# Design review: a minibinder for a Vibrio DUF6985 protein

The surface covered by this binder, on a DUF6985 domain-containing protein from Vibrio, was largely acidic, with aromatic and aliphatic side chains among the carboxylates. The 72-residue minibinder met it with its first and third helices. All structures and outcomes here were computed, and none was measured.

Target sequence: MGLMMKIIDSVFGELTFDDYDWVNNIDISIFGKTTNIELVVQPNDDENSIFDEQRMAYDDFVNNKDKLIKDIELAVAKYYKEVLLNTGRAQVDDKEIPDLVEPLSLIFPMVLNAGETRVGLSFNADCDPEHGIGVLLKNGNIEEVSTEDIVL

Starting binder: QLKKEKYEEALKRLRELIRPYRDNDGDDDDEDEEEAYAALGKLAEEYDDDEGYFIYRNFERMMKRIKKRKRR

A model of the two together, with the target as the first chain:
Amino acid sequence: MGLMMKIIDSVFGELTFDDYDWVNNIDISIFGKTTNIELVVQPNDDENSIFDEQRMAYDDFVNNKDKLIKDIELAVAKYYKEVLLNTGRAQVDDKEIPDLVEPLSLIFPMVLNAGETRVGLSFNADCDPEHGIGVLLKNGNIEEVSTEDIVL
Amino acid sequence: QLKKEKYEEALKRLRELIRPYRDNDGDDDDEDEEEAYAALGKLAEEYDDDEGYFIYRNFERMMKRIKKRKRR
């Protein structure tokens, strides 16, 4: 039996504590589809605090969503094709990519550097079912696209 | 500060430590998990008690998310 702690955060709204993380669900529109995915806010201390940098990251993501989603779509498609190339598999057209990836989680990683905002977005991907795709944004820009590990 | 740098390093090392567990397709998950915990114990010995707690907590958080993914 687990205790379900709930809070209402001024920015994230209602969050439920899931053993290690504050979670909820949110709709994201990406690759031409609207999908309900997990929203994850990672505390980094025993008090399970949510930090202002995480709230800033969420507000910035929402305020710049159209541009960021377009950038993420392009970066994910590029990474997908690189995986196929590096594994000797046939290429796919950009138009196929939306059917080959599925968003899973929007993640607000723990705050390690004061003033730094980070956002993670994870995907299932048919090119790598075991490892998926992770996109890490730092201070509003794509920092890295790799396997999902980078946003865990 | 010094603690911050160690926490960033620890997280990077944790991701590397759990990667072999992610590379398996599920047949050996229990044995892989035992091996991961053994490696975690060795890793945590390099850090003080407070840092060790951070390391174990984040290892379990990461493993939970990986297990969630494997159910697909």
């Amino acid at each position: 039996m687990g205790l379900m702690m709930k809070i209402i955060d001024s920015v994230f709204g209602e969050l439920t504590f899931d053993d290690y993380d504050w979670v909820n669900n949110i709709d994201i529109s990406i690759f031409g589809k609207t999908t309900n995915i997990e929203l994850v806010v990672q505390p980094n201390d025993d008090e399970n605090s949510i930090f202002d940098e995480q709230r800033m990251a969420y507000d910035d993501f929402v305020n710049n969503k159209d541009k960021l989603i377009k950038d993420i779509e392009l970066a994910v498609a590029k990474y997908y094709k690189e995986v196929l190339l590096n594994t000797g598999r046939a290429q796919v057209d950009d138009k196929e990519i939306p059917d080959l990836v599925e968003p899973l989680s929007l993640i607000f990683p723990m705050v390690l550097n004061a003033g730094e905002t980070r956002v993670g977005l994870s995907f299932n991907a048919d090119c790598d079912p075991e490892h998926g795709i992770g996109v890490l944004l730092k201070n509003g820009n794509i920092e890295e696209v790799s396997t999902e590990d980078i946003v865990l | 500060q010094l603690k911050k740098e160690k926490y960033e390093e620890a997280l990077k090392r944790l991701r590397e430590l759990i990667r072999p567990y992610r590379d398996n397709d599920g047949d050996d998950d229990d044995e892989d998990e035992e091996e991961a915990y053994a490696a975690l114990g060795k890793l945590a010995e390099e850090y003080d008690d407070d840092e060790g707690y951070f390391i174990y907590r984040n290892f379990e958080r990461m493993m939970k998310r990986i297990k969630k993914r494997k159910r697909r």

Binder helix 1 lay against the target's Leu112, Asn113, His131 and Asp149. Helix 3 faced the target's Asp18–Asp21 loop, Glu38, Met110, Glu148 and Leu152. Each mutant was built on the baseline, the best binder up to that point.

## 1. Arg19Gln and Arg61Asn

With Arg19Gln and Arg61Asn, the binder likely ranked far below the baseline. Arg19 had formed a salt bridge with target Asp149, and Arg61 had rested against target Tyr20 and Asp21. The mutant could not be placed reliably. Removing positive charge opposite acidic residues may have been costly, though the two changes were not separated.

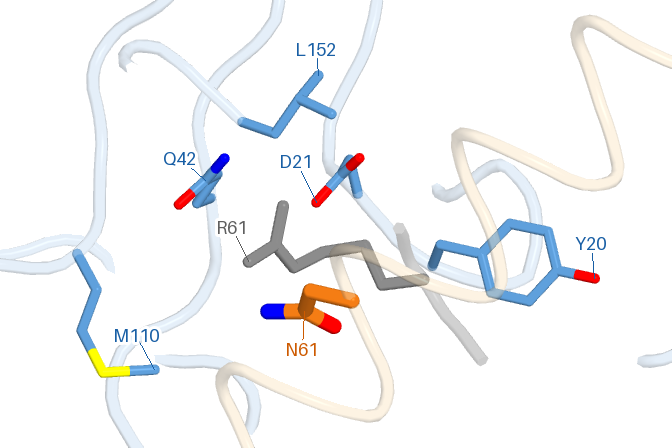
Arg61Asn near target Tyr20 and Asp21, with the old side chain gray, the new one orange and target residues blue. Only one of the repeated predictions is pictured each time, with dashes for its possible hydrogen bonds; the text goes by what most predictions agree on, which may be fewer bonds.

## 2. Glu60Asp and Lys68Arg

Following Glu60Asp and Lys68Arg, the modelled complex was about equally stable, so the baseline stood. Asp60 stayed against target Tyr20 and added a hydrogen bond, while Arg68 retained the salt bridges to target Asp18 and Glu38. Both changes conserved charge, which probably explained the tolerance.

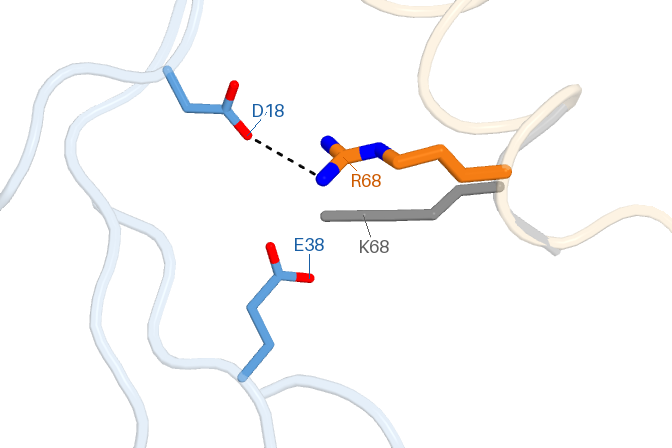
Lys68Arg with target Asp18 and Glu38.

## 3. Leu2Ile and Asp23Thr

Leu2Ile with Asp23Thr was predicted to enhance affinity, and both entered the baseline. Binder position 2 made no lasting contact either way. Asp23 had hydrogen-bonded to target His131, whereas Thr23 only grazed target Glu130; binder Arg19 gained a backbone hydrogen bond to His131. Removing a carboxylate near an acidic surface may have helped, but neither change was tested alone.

◆ PROBLEM TO WORK ON
From the records above, print exactly the lines that run from the line with "Binder helix 1" to the line with "## 1. Arg19Gln and Arg61Asn", inclusive.

◆ YOUR SOLUTION
Binder helix 1 lay against the target's Leu112, Asn113, His131 and Asp149. Helix 3 faced the target's Asp18–Asp21 loop, Glu38, Met110, Glu148 and Leu152. Each mutant was built on the baseline, the best binder up to that point.

## 1. Arg19Gln and Arg61Asn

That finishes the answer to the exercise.